The government appealed. However, on May 5, the Boston-based First Circuit Court of Appeals, composed of two liberal judges and one conservative judge, sided with the judge and thus denied the official request.
“The district court determined that 8 U.S.C. § 1182(d)(5)(A) does not grant the Secretary of Homeland Security unreviewable discretion to terminate parole except on a case-by-case basis,” the three judges wrote.
Eduardo and María del Carmen were then able to continue their work while awaiting the new parole permits they had requested under the Cuban Adjustment Act. Thanks to that, and family support, a year and one day after entering through the airport, they were able to pay $1,400 each, plus the cost of a new green card: $260 per person.
On May 8, the government filed an emergency docket with the Supreme Court. And on Friday, May 30, the Court ruled, in a 7-2 decision, that the Trump administration could revoke the HPP pending a ruling from the lower courts.
Justices Ketanji Brown Jackson and Sonia Sotomayor dissented, warning of the devastating consequences of the move for immigrants before the legal claims were resolved.
In other words, and contrary to popular belief, the Supreme Court’s decision did not close the case, but it did allow the government to continue deportations and revoke work permits. As a result, the PPH beneficiaries instantly lost their legal status.
It is considered the largest mass delegalization event in the history of the United States.
Officials then did the expected thing: again emailed those involved with the news that their permits were terminated. They also updated E-Verify, an online labor verification system operated by USCIS available to employers. All work permits under category C11 — the HPP — had become invalid.

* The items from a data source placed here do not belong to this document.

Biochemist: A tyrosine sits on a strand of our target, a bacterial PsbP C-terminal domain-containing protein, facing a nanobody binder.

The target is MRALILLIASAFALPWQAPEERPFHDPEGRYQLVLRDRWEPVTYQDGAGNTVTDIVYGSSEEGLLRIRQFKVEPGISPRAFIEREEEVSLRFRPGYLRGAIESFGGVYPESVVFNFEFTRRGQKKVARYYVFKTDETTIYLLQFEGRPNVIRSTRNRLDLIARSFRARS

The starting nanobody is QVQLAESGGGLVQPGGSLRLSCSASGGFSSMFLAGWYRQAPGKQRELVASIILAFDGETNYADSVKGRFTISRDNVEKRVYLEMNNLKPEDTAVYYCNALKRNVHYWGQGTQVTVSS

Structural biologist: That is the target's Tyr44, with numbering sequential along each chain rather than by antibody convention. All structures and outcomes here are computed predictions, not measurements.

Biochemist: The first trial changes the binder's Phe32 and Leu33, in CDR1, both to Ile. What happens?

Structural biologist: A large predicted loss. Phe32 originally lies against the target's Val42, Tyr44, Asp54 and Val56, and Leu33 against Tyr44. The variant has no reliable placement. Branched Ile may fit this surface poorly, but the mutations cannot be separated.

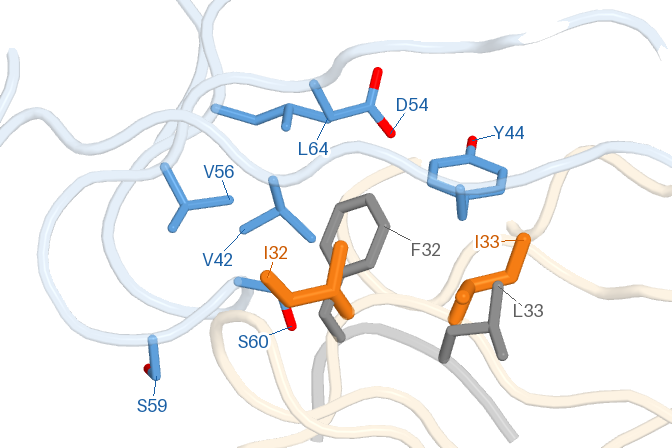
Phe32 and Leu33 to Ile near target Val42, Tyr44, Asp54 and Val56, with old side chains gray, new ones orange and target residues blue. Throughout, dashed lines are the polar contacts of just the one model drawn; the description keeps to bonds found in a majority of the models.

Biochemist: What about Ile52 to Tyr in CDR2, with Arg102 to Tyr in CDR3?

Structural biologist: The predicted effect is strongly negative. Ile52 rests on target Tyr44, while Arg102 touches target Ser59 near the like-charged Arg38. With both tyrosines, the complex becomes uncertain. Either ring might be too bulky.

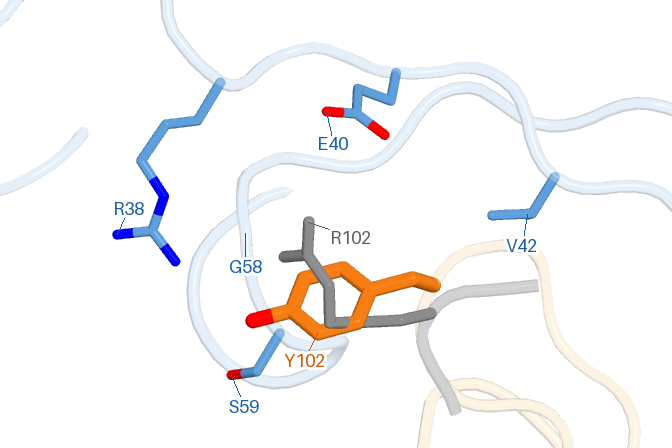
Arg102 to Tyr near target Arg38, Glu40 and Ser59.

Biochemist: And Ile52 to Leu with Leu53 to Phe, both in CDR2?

Many employers also did the expected thing: firing these workers, in many cases under protest and vociferously complaining of an immigration policy that was, in fact, affecting their businesses.
Now it’s up to the First Circuit Court of Appeals to decide whether or not the lower court (Talwani) exceeded its authority by allowing the HPP to continue. That Circuit established an expedited pleading schedule at the request of the parties. The plaintiffs filed theirs on June 11.
The plaintiffs, on the 25th. Oral arguments were held on July 29 at 2:00 p.m. in Boston.
What’s new in this case is that an organization, the Public Rights Project, has filed an amicus curiae brief regarding the abrupt termination of several humanitarian parole programs. They did so on behalf of 14 local governments and 18 local government leaders.
There they argue: “Our brief details how ending this and other humanitarian parole programs will directly harm local governments and their communities. Deporting hundreds of thousands of community members damages social networks, has negative economic consequences and overburdens public services.”
Further on: “The economic losses will be felt in the healthcare, manufacturing, hospitality and construction sectors. Furthermore, the elimination of legal protections for immigrants will erode trust among community members.”
And they conclude: “Our brief urges the First Circuit to uphold the district court’s decision to keep the program in place.”
Eduardo and María del Carmen are waiting, without working. The USCIS website tells them that their new work permits will be granted in September of this year.